Постмодернистская деконструкция – сердцевина современного левого уродства. Именно она объединяет внешне разные отряды нынешних прогрессистов, говорящие на разных языках, занимающиеся разными родами деятельности, принадлежащие к разным партиям и организациям. Эти чисто визуальные различия часто вводят нас в заблуждение: так, сплошь и рядом приходится слышать о якобы несовместимых разновидностях левачества. Люди говорят: вот эти леваки – экономического толка, а те – политического; эти литераторы, а те – феминисты; эти борцы против потепления, а те – сражаются с гомофобией…
Это, конечно, обман, мираж, чистая видимость. У всех этих типов за бортом сюртука заткнут всё тот же заряженный пистолет Карандышева. Всех их объединяет одна трепетная и необоримая страсть – деконструкция. Все они заодно и все они вышли, чтобы стрелять, – ни больше, ни меньше.

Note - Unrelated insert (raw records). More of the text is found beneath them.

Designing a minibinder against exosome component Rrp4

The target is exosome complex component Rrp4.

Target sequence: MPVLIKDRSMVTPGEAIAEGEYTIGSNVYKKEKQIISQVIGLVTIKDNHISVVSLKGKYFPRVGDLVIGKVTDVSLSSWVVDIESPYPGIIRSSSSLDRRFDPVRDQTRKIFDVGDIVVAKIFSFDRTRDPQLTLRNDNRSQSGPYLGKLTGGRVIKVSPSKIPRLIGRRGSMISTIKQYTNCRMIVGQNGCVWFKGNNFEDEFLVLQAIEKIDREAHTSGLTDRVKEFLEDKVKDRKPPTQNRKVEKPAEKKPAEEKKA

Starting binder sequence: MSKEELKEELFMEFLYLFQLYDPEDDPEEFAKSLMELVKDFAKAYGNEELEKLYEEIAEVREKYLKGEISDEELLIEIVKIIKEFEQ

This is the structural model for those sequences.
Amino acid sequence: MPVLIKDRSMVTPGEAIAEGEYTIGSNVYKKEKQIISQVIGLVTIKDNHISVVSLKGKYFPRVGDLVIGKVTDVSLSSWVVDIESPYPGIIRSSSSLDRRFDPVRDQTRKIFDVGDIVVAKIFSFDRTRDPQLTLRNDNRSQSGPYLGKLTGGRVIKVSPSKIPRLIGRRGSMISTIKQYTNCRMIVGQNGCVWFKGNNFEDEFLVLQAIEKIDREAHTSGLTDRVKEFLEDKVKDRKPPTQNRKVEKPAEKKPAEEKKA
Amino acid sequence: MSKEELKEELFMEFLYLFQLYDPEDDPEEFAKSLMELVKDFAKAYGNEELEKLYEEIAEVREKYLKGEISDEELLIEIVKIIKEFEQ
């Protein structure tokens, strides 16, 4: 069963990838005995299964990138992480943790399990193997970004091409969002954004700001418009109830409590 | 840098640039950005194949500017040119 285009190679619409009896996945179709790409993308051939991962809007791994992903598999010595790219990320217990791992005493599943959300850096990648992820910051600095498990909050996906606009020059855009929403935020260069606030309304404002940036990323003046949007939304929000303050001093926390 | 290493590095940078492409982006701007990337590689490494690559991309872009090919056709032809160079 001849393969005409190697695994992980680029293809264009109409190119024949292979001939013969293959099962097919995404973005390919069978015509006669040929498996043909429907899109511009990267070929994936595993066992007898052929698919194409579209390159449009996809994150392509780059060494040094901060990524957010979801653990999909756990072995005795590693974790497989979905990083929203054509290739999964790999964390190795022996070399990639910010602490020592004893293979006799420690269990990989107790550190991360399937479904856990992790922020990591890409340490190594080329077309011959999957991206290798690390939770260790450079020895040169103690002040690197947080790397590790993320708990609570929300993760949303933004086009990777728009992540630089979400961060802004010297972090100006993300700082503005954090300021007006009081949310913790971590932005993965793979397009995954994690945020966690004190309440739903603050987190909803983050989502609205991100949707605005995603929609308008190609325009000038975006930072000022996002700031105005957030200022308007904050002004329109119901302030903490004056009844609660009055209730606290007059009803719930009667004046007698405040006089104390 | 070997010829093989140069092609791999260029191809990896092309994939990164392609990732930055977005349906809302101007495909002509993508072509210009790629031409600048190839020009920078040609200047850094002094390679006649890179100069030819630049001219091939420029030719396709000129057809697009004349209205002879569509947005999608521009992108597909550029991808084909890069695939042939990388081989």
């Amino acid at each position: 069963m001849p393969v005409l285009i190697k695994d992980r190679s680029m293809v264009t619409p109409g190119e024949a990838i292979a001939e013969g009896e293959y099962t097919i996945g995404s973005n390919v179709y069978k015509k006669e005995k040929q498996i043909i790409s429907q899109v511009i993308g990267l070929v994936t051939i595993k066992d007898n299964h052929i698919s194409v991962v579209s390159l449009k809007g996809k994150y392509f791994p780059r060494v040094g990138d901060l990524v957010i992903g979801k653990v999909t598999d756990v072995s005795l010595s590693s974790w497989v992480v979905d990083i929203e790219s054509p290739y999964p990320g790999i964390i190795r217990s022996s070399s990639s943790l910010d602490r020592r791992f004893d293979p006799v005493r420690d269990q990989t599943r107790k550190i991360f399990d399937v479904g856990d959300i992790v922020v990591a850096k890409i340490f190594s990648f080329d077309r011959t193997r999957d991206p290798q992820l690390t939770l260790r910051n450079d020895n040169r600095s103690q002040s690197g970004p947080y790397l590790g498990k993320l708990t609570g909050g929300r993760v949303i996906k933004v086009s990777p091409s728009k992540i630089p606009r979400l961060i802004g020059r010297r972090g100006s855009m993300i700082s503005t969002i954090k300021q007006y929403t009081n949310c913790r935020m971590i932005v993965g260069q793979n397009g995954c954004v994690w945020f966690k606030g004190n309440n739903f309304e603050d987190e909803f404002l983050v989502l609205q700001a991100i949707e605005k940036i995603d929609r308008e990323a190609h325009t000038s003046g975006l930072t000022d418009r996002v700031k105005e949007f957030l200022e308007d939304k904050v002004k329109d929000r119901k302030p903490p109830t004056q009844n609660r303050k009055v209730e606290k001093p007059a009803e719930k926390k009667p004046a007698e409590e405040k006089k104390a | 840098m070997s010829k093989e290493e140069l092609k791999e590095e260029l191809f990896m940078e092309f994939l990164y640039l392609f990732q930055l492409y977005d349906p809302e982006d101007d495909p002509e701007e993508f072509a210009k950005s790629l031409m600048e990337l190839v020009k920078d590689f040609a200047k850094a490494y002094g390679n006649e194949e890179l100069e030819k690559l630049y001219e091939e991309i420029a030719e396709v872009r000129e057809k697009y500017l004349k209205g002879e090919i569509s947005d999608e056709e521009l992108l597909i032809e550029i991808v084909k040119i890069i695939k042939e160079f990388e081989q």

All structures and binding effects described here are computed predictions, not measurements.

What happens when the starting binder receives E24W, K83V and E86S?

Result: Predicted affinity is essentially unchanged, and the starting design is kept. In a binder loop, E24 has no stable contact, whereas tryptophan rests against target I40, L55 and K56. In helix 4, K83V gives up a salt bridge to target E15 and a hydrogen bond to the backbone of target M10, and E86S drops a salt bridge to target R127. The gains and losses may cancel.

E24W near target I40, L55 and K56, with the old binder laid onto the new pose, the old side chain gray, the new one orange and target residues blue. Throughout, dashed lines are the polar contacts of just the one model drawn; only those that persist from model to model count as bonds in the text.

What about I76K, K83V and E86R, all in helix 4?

Тут неизбежно следует недоуменный вопрос «зачем?». Зачем им это? Зачем, к примеру, сплоченные и хорошо организованные группы левых граждан Израиля совершают действия, объективно направленные на ослабление (то есть деконструкцию) и, в конечном счете, ликвидацию собственной Страны?
Зачем? Затем же, зачем крайние феминистки и борцы за права геев совершают действия, объективно направленные на уничтожение традиционной – в том числе, и собственной семьи. Затем же, зачем экологические алармисты совершают действия, объективно направленные на подавление промышленного роста и технологического прогресса – в том числе, и в собственном доме. Затем же, зачем кураторы художественных выставок предпочитают отказывать живописцам в пользу ржавых кусков металлолома – причем, не только в залах музея, но и в собственной гостиной.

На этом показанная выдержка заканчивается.